■ **To do**:
In the entries below, begin at the line that has "A: The pair is predicted to be neutral" and stop after the line that has "Q: What about"; output those lines exactly, leaving out pictures.

■ **Data for analysis**:

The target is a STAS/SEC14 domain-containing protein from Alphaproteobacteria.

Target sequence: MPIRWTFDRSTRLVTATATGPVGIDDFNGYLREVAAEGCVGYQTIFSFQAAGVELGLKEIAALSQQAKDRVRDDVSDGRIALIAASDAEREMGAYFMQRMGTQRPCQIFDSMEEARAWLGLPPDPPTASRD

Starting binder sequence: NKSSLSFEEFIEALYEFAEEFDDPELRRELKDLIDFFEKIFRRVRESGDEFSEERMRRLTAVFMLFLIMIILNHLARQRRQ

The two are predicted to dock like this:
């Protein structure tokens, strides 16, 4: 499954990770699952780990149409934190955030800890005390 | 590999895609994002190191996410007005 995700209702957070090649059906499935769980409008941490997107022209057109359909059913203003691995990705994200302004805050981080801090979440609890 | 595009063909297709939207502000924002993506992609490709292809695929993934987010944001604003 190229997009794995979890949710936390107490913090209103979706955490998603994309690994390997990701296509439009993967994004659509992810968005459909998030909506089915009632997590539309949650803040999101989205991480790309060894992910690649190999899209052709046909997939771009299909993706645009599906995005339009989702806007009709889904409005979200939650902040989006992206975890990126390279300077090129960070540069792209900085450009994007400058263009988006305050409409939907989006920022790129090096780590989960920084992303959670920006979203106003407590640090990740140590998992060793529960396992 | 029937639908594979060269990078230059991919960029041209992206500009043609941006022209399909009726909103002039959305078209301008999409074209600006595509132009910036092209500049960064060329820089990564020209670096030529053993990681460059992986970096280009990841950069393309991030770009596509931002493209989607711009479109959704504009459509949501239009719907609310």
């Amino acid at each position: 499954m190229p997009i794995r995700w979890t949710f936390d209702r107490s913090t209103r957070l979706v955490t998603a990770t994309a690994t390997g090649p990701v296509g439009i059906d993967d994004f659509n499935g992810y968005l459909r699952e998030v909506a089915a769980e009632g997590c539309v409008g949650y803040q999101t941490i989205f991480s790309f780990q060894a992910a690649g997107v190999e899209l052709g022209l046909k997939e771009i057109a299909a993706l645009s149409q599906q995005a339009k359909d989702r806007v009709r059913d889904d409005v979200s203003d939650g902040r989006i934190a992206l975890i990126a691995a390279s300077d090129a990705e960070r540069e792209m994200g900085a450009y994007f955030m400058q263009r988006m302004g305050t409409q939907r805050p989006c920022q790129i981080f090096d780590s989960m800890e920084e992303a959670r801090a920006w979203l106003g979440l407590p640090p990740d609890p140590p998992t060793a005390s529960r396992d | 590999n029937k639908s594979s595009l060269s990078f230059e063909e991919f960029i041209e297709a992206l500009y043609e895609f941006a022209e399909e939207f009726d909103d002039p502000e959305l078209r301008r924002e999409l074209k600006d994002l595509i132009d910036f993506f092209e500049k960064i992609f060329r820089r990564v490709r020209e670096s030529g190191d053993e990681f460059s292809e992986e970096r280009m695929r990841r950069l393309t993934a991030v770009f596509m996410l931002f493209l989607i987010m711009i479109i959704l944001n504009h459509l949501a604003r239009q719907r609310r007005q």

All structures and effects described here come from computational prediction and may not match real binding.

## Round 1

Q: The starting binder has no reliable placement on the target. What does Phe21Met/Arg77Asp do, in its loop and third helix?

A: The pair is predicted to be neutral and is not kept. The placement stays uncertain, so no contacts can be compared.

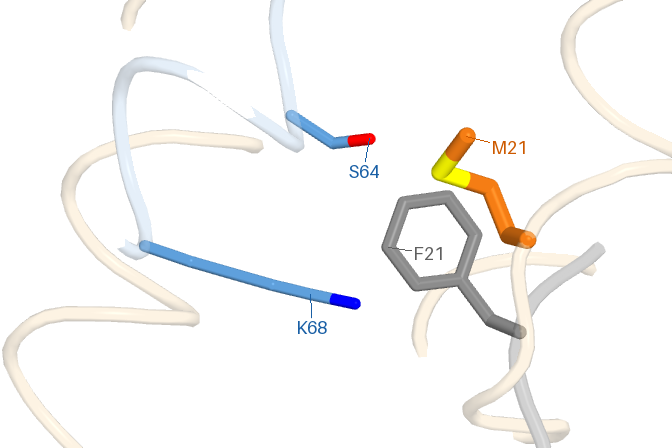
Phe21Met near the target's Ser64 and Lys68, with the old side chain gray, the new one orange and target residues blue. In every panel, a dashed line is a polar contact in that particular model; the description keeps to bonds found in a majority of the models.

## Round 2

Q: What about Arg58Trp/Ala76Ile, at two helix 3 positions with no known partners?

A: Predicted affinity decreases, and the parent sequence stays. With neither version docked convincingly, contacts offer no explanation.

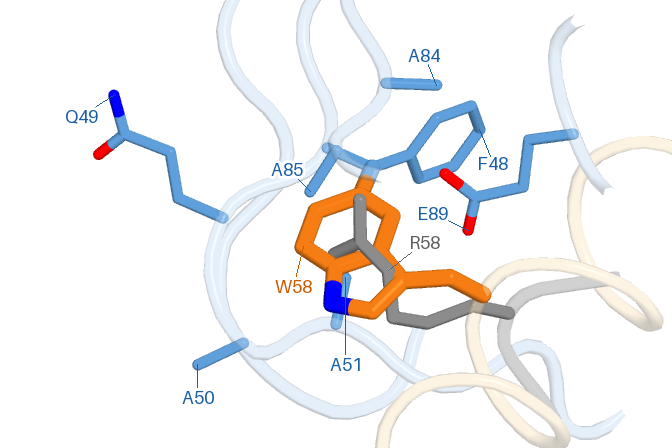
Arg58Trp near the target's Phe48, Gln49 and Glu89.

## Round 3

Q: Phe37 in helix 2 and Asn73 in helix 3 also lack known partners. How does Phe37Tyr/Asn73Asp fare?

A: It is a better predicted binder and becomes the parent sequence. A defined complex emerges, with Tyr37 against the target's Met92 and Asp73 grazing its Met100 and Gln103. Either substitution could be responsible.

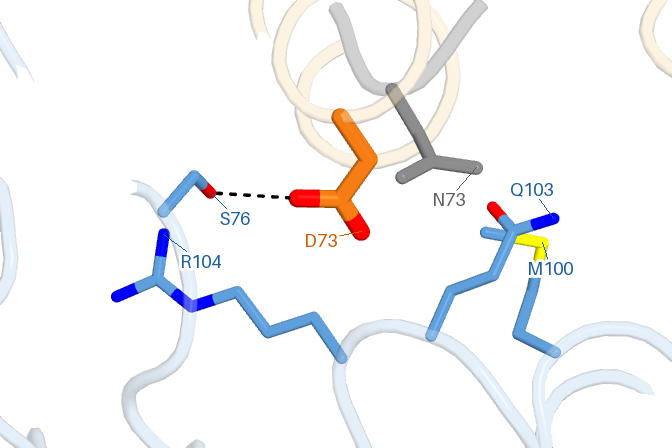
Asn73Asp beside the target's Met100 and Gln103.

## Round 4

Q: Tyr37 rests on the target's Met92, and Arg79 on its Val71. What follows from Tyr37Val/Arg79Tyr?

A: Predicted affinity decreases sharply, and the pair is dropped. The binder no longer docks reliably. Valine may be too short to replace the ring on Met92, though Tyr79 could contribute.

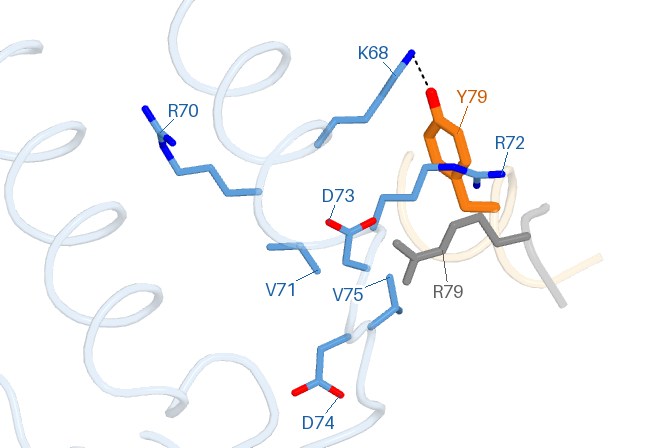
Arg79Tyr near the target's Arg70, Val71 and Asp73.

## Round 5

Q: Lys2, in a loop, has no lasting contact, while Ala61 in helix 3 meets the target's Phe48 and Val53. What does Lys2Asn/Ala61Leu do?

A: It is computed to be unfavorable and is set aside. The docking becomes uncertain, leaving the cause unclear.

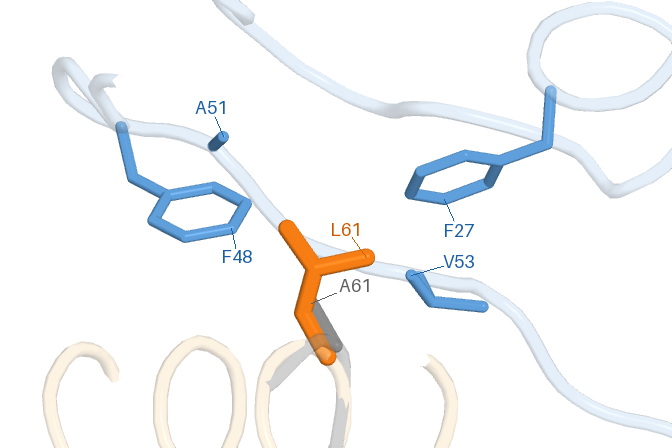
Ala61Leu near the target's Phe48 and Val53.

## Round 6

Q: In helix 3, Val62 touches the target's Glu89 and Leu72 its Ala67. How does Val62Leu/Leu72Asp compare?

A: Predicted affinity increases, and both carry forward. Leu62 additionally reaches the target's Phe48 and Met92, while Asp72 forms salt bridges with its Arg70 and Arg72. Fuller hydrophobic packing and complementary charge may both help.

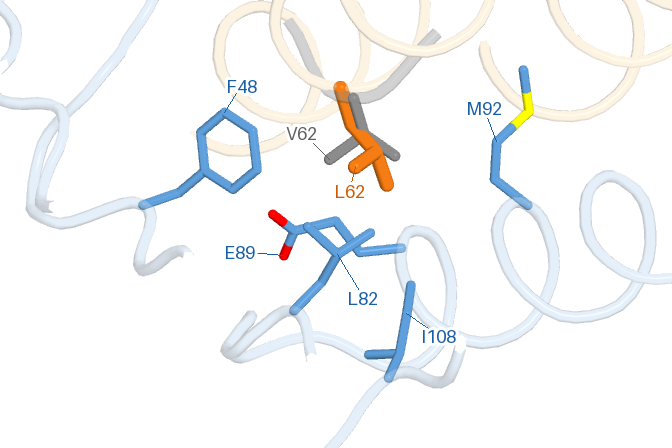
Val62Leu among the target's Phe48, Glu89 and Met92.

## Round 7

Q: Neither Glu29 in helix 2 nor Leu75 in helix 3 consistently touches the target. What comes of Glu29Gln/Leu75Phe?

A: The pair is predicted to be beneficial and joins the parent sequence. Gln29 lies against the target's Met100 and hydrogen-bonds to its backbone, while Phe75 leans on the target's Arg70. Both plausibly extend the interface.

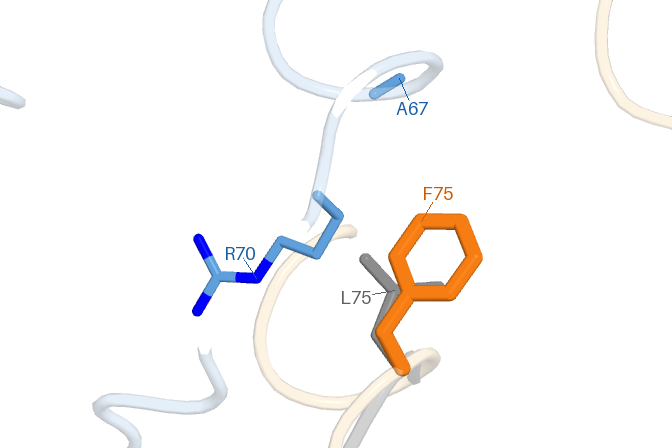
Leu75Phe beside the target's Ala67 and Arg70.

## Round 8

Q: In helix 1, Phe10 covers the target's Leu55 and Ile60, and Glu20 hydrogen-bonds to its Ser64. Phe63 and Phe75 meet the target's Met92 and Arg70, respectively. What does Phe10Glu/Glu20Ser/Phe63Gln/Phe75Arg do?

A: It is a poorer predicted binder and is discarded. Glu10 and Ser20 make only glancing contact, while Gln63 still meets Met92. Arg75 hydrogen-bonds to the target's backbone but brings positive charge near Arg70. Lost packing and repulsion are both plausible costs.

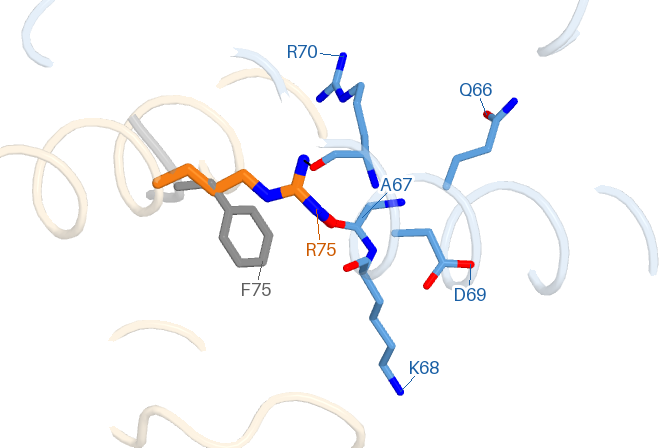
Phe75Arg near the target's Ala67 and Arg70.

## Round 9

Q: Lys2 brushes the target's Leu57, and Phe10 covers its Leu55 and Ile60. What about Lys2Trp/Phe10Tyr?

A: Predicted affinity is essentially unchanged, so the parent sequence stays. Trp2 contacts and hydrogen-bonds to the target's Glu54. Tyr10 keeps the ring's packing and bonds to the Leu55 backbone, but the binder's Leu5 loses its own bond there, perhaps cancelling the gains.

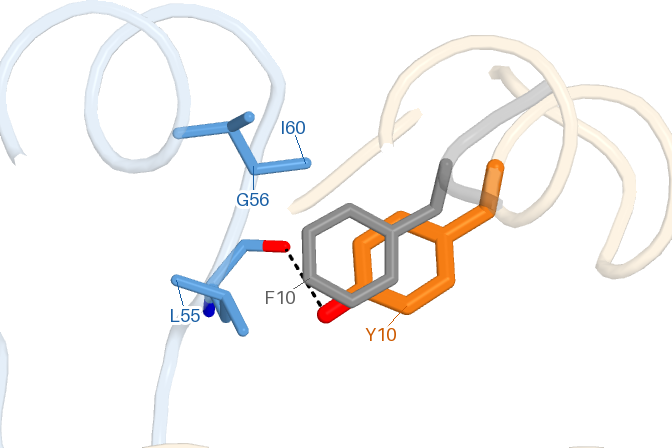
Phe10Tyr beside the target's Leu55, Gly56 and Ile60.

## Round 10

■ **Solution to the problem**:
A: The pair is predicted to be neutral and is not kept. The placement stays uncertain, so no contacts can be compared.

Phe21Met near the target's Ser64 and Lys68, with the old side chain gray, the new one orange and target residues blue. In every panel, a dashed line is a polar contact in that particular model; the description keeps to bonds found in a majority of the models.

## Round 2

Q: What about Arg58Trp/Ala76Ile, at two helix 3 positions with no known partners?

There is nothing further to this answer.